Records excerpted from a collection:
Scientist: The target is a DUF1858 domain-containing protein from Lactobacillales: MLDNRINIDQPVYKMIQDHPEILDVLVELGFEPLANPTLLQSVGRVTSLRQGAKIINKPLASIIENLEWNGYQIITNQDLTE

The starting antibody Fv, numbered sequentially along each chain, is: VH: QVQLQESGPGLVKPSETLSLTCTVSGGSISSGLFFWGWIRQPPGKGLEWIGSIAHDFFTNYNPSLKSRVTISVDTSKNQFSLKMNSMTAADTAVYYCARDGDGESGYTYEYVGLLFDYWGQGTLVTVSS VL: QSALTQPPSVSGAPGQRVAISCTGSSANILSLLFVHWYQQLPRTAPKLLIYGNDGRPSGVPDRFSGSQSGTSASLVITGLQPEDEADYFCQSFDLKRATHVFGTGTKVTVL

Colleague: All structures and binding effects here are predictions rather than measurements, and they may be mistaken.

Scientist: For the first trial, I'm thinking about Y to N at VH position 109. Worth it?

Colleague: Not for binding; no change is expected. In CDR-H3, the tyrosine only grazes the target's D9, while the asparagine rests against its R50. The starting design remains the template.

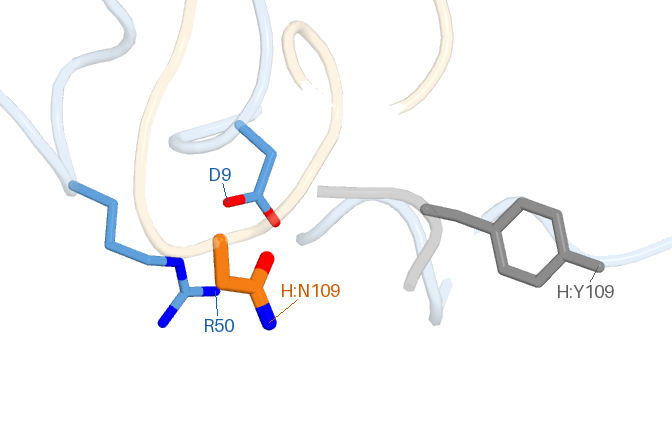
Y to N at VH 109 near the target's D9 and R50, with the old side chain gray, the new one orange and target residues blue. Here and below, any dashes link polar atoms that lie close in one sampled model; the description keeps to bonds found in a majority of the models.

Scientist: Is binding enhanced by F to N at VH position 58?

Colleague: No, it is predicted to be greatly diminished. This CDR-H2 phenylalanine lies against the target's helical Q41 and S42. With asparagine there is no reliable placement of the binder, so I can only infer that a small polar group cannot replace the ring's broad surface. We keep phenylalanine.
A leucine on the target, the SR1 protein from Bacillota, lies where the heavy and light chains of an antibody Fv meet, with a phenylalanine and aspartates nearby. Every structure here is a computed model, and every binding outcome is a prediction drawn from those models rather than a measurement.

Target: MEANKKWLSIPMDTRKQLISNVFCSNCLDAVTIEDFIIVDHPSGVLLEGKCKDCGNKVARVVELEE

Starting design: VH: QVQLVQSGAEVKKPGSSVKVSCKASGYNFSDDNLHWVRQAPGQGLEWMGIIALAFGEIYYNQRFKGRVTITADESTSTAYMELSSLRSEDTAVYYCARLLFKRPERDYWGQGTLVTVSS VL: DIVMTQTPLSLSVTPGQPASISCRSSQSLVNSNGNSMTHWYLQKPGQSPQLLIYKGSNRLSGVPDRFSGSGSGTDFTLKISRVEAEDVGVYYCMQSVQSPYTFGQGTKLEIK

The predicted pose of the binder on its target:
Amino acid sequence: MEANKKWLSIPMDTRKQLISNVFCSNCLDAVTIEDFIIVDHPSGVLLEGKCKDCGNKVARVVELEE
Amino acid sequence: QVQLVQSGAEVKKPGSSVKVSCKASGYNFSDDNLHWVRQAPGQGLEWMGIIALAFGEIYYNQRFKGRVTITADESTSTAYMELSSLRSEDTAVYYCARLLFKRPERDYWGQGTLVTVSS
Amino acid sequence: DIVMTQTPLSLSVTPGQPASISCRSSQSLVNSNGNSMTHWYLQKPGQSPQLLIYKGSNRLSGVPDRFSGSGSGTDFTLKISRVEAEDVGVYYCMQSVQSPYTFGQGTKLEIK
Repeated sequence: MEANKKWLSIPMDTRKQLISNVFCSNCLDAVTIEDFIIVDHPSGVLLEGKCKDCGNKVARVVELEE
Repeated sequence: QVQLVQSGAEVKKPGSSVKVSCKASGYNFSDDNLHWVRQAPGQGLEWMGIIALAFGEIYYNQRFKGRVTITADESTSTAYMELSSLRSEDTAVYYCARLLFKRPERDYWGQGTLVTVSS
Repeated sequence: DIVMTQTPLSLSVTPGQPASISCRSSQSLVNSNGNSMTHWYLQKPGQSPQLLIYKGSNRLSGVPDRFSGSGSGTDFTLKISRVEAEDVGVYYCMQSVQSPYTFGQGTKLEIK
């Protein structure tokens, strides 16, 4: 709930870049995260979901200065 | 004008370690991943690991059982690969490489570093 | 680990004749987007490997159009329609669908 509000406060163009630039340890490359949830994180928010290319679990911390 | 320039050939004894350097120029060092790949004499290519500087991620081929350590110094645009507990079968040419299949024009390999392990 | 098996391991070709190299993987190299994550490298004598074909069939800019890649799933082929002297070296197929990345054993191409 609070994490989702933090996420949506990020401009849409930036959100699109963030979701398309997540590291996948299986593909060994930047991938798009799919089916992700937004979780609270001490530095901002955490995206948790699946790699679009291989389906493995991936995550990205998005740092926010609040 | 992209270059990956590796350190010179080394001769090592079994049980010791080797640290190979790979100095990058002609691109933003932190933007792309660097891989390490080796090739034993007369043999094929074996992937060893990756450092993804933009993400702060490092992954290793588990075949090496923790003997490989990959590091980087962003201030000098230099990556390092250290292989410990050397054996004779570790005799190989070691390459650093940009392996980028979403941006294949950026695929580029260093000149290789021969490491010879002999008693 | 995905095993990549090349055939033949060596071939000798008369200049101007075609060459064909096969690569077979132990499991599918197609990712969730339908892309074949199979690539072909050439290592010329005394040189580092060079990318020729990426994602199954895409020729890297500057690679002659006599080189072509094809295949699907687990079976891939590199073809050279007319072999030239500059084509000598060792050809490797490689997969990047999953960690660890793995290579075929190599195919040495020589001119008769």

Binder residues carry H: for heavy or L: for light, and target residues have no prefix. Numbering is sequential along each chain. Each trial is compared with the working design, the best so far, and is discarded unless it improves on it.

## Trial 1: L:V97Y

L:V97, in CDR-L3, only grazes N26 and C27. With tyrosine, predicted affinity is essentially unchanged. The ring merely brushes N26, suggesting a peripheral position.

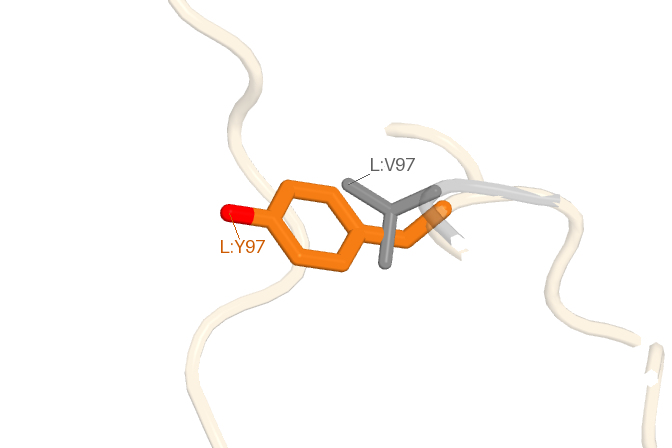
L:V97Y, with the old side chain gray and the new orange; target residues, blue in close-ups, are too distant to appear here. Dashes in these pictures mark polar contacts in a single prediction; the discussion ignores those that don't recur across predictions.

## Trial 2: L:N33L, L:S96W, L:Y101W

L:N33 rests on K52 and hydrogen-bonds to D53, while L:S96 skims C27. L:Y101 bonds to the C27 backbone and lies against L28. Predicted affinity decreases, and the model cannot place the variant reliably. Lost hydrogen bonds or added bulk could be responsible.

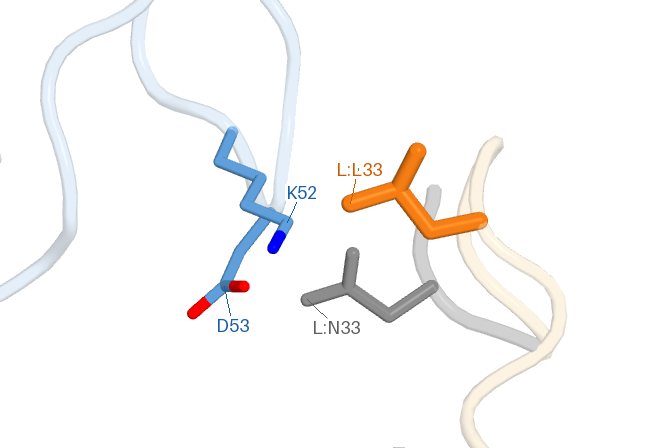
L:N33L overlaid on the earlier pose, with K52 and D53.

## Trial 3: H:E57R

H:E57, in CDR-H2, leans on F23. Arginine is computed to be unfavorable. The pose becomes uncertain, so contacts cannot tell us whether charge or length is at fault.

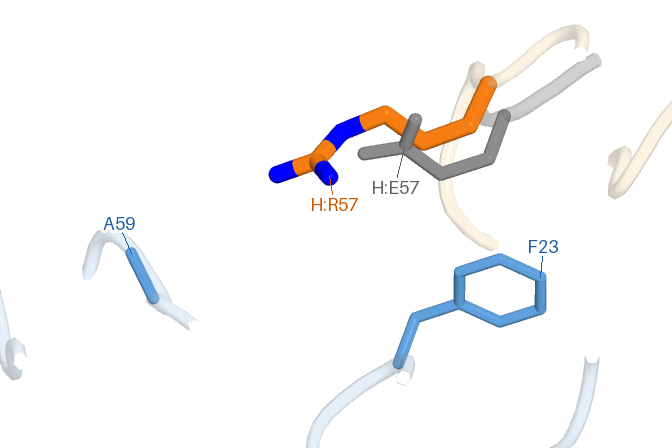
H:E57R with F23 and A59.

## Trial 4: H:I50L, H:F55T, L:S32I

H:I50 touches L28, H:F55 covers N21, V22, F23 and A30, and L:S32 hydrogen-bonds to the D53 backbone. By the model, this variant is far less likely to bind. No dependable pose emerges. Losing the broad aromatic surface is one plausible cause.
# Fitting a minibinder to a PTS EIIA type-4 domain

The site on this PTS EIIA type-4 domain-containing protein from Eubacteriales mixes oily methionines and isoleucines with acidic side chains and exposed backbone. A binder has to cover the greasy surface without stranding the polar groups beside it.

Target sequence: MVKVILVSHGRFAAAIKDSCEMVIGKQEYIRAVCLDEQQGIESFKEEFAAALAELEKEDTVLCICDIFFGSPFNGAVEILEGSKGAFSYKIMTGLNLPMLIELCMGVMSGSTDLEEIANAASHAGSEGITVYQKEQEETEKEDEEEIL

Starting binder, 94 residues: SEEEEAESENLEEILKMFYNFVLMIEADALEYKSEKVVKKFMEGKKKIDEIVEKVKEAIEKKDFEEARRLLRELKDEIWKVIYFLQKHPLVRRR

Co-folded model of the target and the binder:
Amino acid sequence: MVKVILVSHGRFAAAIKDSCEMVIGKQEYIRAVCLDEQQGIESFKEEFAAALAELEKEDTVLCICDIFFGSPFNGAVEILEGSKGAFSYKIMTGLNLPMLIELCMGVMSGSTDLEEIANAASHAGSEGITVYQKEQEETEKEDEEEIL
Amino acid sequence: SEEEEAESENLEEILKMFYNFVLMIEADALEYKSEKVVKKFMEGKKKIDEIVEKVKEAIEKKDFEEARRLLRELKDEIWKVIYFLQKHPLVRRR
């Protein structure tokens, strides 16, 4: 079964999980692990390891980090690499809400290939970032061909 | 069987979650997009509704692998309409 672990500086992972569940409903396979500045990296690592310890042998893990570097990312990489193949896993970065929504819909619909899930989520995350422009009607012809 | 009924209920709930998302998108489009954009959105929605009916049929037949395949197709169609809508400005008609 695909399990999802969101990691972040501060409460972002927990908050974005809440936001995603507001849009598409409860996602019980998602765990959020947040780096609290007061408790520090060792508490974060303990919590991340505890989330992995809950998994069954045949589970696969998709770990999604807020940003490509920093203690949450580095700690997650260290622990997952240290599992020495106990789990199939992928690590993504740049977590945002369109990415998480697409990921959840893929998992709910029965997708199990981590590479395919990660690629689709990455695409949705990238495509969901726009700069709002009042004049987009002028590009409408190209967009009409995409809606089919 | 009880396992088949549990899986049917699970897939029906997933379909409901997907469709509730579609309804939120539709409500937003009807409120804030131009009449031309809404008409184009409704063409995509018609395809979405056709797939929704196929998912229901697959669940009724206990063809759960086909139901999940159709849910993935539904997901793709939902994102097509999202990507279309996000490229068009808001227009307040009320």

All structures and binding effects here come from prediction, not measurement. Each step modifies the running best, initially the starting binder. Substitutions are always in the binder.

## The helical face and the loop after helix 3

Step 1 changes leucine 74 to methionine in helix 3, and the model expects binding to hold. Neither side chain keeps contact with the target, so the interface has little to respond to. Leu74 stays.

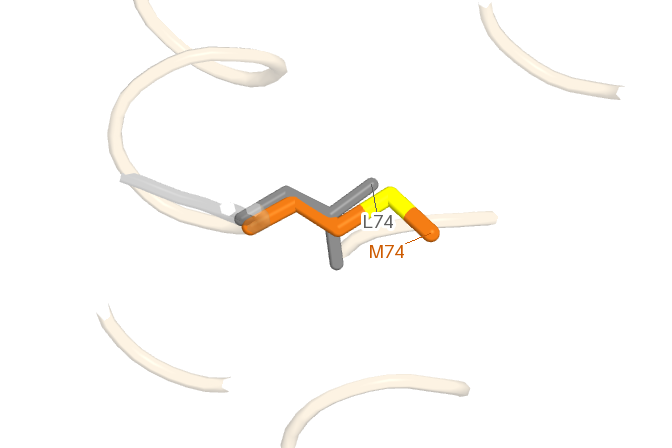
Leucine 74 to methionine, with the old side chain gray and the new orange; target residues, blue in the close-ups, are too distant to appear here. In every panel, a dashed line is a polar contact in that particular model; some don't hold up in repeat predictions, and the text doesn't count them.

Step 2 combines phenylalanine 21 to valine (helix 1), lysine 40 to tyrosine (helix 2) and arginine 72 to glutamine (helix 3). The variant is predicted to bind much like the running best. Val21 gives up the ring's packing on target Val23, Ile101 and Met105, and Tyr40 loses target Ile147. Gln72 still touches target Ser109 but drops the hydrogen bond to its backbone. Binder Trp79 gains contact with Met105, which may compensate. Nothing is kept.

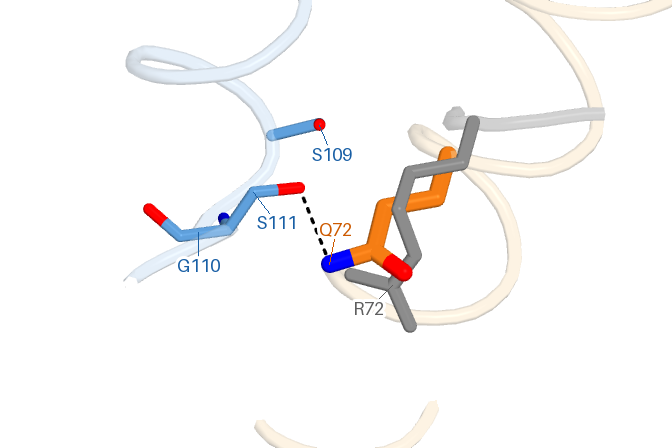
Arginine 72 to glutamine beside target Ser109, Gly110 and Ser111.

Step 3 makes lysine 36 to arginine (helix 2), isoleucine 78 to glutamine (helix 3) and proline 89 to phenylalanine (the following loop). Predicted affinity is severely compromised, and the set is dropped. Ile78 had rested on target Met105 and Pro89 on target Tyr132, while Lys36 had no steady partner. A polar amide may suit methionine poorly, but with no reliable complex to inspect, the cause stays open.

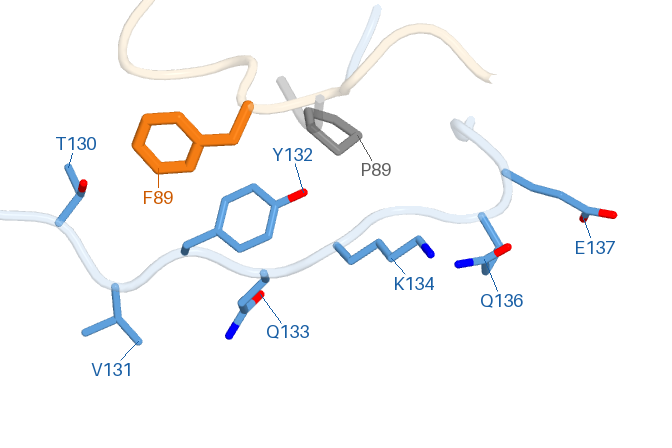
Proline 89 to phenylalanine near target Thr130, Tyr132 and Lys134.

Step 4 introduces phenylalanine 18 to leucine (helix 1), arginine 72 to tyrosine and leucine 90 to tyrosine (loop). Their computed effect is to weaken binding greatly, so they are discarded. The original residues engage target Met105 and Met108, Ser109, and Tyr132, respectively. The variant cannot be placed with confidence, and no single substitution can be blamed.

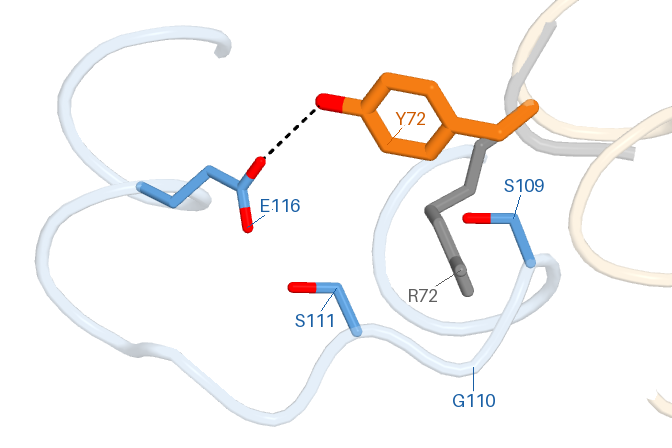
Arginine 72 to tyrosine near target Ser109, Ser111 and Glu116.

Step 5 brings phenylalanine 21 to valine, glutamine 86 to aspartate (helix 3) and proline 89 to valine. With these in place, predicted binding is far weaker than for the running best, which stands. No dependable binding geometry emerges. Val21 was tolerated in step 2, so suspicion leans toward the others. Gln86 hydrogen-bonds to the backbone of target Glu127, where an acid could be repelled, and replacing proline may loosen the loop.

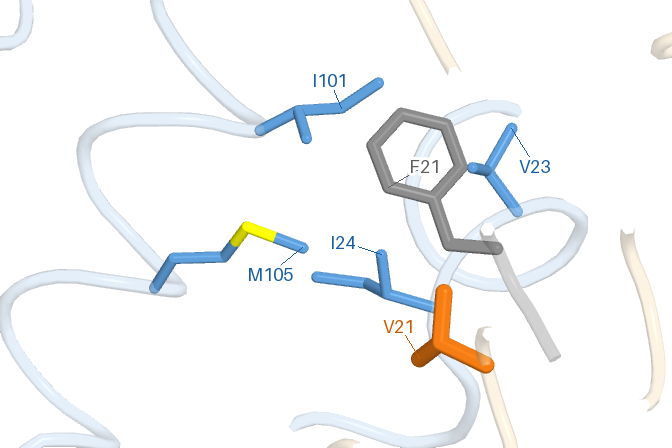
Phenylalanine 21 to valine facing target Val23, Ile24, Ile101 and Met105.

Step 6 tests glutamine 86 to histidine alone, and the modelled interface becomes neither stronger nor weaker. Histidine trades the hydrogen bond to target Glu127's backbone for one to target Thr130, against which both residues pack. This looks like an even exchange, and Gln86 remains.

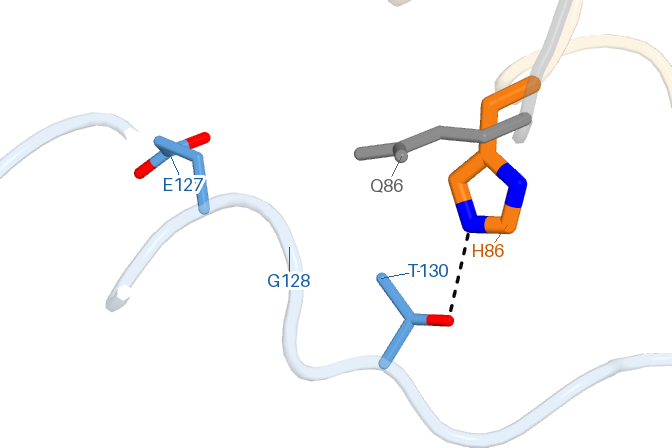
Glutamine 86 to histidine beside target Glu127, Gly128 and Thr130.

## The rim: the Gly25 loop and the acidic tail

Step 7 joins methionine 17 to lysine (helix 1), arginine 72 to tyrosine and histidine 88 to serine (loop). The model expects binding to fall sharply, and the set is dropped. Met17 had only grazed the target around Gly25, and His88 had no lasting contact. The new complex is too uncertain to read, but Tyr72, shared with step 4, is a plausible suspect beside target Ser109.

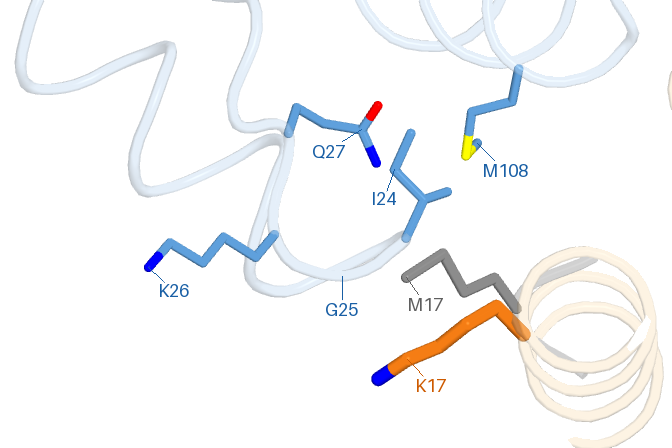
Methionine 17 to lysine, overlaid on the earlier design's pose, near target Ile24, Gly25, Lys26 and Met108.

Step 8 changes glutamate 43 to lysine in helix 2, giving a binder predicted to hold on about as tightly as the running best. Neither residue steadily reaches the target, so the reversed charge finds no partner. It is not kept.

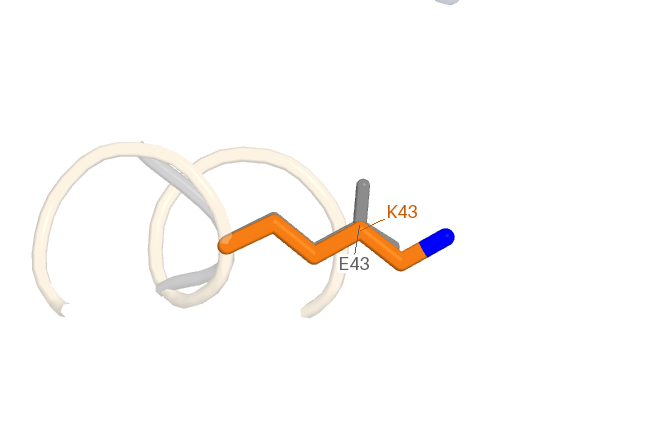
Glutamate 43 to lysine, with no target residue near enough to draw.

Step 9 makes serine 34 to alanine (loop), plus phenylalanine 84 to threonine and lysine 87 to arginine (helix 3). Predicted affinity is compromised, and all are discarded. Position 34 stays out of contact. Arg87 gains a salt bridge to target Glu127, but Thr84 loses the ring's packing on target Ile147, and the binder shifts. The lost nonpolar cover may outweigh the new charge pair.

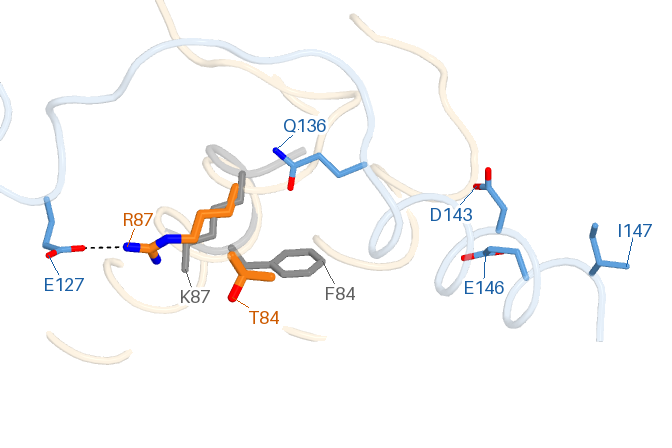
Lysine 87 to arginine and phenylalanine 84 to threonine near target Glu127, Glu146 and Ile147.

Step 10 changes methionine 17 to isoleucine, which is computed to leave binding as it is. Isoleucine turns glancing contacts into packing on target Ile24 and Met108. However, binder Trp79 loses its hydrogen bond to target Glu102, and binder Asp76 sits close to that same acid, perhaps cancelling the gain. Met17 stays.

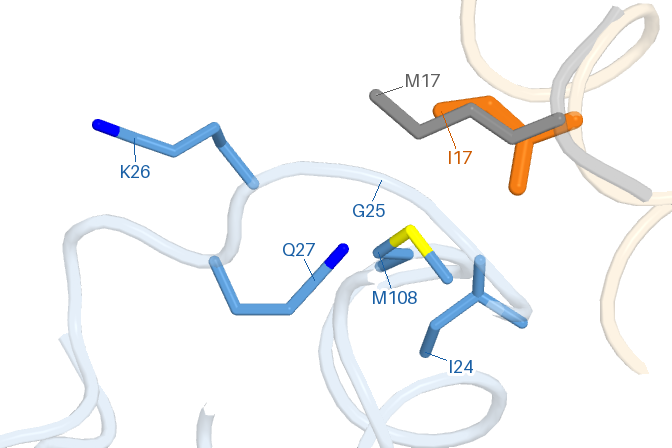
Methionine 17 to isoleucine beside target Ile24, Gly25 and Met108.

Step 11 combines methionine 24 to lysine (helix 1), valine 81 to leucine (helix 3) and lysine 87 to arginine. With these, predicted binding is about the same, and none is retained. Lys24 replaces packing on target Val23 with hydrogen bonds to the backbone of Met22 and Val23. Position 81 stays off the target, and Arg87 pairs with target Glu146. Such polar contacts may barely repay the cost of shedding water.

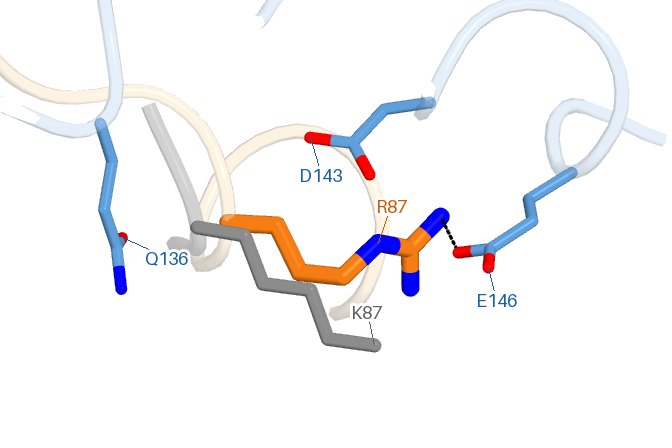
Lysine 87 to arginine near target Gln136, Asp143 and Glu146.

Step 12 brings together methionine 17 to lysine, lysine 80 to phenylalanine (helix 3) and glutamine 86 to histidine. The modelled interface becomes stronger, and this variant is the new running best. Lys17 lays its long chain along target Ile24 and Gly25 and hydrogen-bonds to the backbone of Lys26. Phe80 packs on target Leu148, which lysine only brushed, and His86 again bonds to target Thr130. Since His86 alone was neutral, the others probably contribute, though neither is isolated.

EXERCISE DIRECTIONS:
Filtering the entries above by the word "effects", copy each line that matches.

SOLVED PROBLEM:
Colleague: All structures and binding effects here are predictions rather than measurements, and they may be mistaken.
All structures and binding effects here come from prediction, not measurement. Each step modifies the running best, initially the starting binder. Substitutions are always in the binder.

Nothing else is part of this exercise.